In 1907, the French chemist Georges Urbain separated Marignac's ytterbia into two components, neoytterbia and lutecia. Neoytterbia would later become known as the element ytterbium and lutecia would later be known as the element lutetium. Auer von Welsbach independently isolated these elements from ytterbia at about the same time but called them aldebaranium and cassiopeium.

The chemical and physical properties of ytterbium could not be determined until 1953 when the first nearly pure ytterbium was produced.


Ytterbium is found with other rare earth elements in several rare minerals. It is most often recovered commercially from monazite sand (~0.03% ytterbium). The element is also found in euxenite and xenotime. Ytterbium is normally difficult to separate from other rare earths but ion-exchange and solvent extraction techniques developed in the late 20th century have simplified separation. Known compounds of ytterbium are rare--they haven't been well characterized yet.


Naturally occurring ytterbium is composed of 7 stable isotopes, Yb-168, Yb-170, Yb-171, Yb-172, Yb-173, Yb-174, and Yb-176, with Yb-174 being the most abundant (31.8% natural abundance). 22 radioisotopes have been characterized, with the most stable being Yb-169 with a half-life of 32.026 days, Yb-175 with a half-life of 4.185 days, and Yb-166 with a half life of 56.7 hours. All of the remaining radioactive isotopes have half-lifes that are less than 2 hours, and the majority of these have half lifes that are less than 20 minutes. This element also has 6 meta states, with the most stable being Yb-169m (t? 46 seconds).
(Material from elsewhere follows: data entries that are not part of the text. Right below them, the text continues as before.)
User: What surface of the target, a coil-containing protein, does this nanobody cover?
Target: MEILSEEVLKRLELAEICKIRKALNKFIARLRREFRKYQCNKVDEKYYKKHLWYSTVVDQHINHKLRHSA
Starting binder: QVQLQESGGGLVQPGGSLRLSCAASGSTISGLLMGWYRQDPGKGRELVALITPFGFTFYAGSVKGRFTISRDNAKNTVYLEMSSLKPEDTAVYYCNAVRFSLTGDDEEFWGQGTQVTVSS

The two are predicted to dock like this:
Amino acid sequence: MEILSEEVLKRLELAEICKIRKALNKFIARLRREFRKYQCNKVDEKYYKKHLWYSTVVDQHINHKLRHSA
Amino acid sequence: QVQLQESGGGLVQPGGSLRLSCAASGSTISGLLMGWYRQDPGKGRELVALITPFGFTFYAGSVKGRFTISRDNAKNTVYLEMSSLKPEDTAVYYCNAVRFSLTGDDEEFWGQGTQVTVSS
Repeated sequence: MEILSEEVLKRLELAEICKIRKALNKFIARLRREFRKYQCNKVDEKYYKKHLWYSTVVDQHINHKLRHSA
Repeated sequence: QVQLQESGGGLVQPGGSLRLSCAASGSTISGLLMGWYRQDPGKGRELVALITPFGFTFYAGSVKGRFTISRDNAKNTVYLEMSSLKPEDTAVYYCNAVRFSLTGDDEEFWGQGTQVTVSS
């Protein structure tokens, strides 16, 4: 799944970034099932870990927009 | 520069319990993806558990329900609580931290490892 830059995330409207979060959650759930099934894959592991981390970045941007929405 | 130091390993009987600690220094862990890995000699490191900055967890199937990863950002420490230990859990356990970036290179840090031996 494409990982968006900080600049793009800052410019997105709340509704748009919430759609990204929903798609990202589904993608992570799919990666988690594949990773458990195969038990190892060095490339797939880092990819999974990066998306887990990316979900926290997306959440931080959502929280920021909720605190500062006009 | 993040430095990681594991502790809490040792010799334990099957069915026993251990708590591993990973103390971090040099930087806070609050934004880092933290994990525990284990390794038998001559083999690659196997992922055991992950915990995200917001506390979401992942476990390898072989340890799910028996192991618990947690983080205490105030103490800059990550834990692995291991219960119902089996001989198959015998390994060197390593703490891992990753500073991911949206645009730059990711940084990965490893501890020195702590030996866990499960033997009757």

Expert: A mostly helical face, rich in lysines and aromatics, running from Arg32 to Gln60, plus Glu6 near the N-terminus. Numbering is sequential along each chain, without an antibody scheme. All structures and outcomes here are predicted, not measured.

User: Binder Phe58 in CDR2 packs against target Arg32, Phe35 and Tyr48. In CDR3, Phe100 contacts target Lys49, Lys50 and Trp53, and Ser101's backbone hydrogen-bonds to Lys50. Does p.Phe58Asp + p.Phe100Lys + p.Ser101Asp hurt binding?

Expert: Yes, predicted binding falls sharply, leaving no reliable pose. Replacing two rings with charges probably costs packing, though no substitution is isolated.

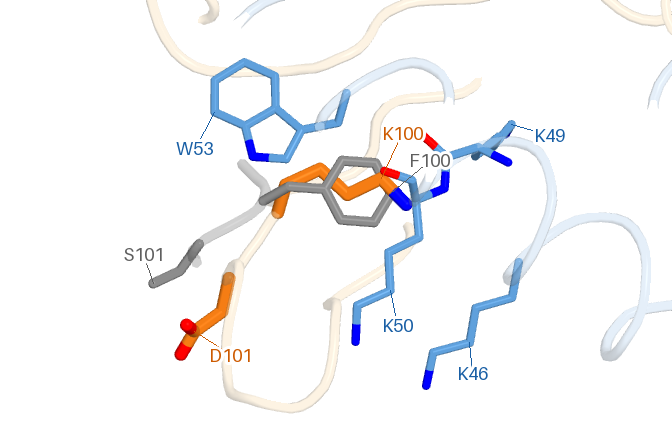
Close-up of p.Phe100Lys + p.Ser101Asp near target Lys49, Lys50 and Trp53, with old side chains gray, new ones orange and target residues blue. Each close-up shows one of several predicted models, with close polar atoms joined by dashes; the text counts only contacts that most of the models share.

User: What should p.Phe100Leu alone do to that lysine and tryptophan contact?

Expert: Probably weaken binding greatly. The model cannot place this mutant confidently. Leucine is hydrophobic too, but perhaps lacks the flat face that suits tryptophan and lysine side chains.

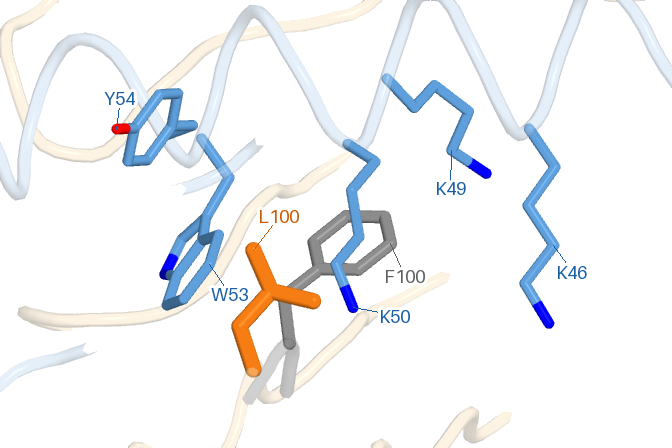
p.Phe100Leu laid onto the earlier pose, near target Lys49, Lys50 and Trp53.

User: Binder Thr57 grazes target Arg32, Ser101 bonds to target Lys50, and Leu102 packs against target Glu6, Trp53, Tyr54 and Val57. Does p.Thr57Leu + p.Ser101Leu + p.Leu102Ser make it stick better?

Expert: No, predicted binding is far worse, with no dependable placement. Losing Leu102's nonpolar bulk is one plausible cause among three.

The isotopes of ytterbium range in atomic weight from 150.955 u (Yb-151) to 179.952 u (Yb-180). The primary decay mode before the most abundant stable isotope, Yb-174 is electron capture, and the primary mode after is beta emission. The primary decay products before Yb-174 are element 69 (thulium) isotopes, and the primary products after are element 71 (lutetium) isotopes. Of interest to modern quantum optics ytterbium isotopes are able to conform to both Bose-Einstein statistics and Fermi-Dirac statistics making them interesting probes in optical lattices.


Although ytterbium is fairly stable, it nevertheless should be stored in closed containers to protect it from air and moisture. All compounds of ytterbium should be treated as highly toxic although initial studies appear to indicate that the danger is limited. Ytterbium compounds are, however, known to cause skin and eye irritation and may be teratogenic. Metallic ytterbium dust poses a fire and explosion hazard.